Founded in 2012, DataRPM of Redwood City, Calif., offers a cognitive data science platform for developing predictive analytics. The patented platform uses “meta” machine learning and artificial intelligence to automate predictive maintenance used in industrial IoT deployments. The platform leverages meta-learning capabilities to improve predictions about equipment failures.
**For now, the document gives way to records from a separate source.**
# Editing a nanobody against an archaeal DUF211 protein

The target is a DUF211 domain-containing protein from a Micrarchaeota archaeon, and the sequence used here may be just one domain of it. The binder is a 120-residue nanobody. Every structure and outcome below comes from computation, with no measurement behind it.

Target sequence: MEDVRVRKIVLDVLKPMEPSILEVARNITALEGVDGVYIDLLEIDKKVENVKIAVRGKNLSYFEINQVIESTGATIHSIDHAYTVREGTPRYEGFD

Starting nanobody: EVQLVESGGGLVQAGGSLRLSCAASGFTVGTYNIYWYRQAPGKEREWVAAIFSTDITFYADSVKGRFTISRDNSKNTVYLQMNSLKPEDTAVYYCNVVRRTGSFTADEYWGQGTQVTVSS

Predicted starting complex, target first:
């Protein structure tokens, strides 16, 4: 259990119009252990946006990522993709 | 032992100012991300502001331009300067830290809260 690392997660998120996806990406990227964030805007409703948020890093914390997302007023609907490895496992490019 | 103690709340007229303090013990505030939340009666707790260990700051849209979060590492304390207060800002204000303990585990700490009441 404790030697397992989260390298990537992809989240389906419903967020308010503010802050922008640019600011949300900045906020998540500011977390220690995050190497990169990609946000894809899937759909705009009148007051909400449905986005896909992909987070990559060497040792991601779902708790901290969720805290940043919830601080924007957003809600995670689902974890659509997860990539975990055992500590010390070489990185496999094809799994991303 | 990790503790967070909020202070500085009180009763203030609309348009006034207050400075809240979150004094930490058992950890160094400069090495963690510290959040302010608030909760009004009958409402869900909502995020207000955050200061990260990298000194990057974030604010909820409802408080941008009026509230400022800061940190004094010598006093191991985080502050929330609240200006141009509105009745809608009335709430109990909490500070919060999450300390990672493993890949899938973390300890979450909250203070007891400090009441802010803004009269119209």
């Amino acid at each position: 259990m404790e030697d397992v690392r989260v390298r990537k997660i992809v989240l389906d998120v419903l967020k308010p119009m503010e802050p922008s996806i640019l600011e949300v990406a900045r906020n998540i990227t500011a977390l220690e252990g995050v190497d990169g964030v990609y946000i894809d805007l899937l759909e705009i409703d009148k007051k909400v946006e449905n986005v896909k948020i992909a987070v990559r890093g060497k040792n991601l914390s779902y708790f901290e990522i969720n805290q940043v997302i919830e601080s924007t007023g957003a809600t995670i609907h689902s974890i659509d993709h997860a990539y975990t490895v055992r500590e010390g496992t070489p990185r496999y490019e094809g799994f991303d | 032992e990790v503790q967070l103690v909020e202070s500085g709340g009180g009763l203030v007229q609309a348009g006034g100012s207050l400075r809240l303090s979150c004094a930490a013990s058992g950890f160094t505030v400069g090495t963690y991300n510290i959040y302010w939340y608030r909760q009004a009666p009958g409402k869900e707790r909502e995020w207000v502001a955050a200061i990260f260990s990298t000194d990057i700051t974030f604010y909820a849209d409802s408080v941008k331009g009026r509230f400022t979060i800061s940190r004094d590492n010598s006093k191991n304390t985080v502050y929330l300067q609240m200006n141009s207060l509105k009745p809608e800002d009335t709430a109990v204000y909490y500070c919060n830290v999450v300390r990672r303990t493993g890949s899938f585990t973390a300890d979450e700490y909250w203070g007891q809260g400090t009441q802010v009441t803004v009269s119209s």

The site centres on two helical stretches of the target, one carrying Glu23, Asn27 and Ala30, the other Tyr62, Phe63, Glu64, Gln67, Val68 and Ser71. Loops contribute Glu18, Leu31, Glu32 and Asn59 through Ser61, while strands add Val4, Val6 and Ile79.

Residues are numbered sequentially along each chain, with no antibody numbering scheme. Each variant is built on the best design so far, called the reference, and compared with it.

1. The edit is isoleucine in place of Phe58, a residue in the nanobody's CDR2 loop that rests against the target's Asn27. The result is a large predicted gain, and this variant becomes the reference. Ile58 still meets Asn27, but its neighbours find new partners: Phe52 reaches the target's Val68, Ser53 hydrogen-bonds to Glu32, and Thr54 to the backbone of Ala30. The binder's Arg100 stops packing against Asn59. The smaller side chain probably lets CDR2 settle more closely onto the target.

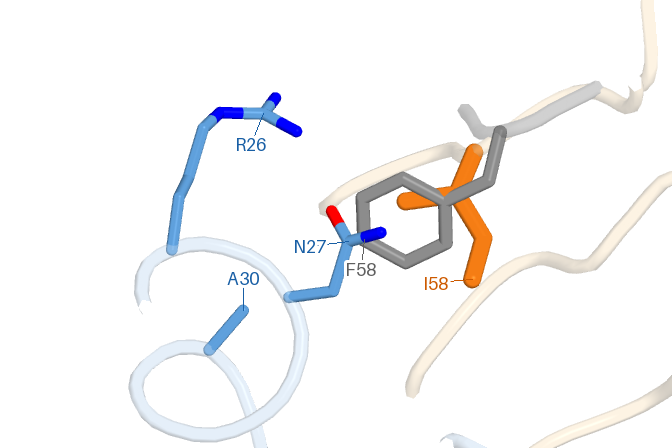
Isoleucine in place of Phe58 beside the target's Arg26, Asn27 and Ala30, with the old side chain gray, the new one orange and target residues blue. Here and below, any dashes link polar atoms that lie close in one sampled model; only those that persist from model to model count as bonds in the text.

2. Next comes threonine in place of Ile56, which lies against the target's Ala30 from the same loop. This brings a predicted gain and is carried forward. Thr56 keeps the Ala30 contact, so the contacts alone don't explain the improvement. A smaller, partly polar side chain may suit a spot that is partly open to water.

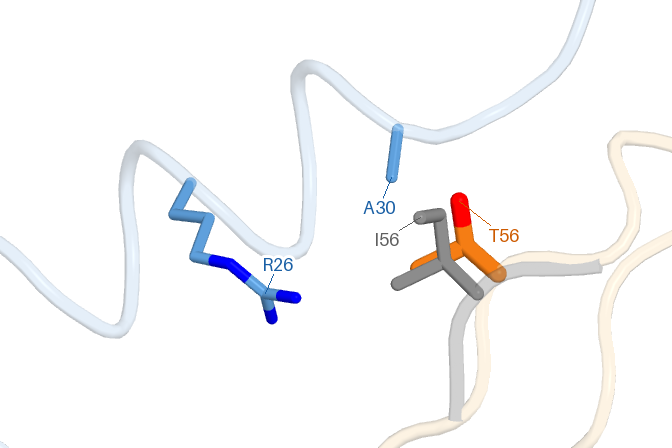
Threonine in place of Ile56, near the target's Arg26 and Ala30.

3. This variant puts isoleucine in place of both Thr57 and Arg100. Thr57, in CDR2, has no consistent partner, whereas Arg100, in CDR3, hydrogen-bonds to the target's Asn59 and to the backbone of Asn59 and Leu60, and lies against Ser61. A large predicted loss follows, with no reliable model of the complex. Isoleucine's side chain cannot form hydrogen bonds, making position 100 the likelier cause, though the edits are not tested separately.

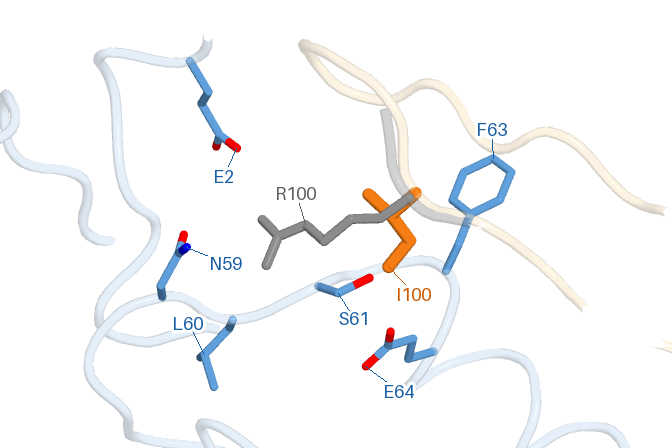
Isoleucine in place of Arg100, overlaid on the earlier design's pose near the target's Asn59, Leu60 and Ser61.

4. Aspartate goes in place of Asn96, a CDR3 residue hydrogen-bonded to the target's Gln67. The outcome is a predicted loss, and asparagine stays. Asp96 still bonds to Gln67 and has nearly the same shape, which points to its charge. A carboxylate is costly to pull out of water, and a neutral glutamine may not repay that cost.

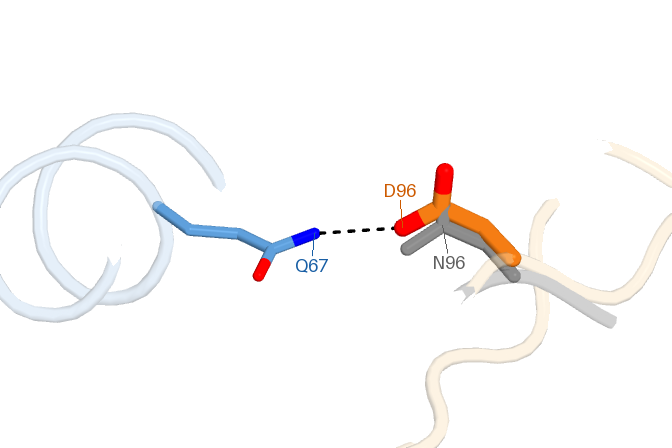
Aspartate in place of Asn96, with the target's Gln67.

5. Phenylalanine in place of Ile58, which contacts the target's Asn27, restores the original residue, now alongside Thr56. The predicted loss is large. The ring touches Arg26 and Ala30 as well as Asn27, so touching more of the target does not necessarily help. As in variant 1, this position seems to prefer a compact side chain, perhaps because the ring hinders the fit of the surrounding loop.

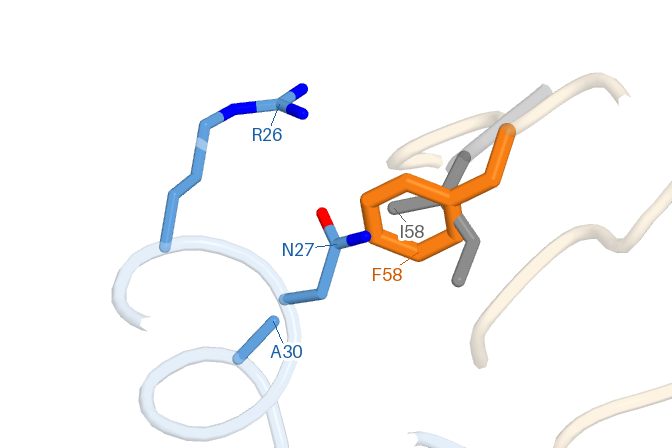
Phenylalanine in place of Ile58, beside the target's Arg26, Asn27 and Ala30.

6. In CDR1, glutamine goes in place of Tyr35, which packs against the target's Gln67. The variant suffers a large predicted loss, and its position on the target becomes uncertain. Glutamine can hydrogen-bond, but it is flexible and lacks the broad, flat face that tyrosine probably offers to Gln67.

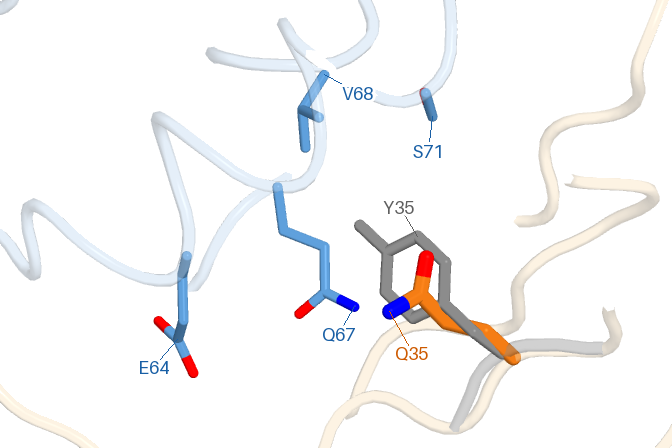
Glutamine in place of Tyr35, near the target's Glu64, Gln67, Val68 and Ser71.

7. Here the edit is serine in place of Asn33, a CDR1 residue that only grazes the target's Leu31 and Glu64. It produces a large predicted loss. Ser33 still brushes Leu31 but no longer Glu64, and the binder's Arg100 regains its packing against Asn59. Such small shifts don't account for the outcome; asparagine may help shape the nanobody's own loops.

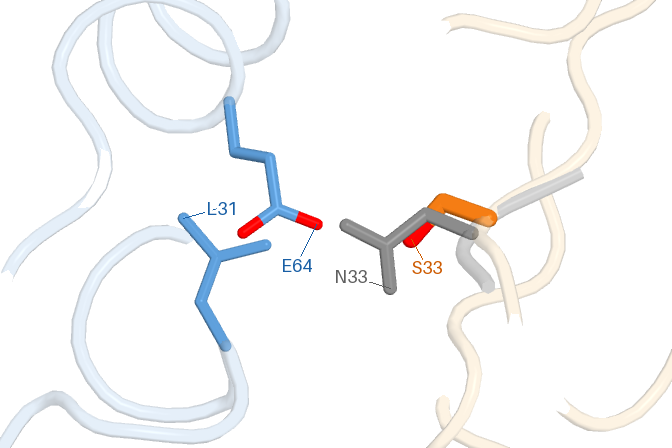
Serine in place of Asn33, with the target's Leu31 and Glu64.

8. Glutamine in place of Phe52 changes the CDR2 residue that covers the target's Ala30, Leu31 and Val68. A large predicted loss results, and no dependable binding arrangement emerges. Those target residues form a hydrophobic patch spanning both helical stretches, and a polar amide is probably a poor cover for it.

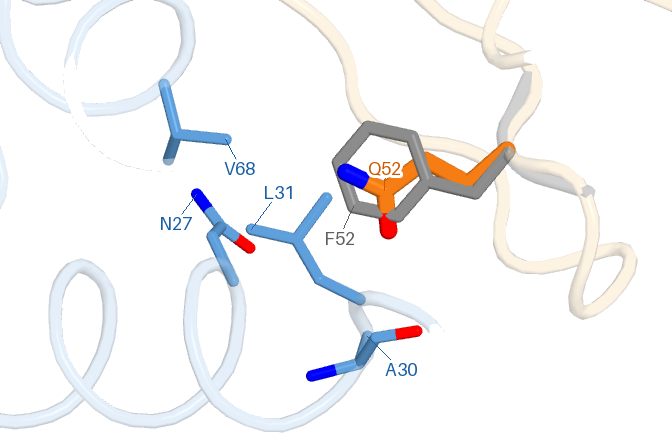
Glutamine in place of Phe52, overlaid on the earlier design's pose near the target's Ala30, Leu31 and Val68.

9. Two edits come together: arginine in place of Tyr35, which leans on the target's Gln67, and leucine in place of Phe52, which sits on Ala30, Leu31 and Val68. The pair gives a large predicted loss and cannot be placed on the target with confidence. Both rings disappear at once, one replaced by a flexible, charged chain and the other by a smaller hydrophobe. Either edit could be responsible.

Industrial customers for the prediction platform include automaker Jaguar, Mitsubishi Heavy Industries (TYO: 7011) and South Korean electronics giant Samsung (KRX: 005930).
The combination of the Progress application platform with DataRPM’s cognitive predictive maintenance tool would hasten development of “cognitive applications across multiple markets,” Sundeep Sanghavi, co-founder and CEO of DataRPM, noted in a statement.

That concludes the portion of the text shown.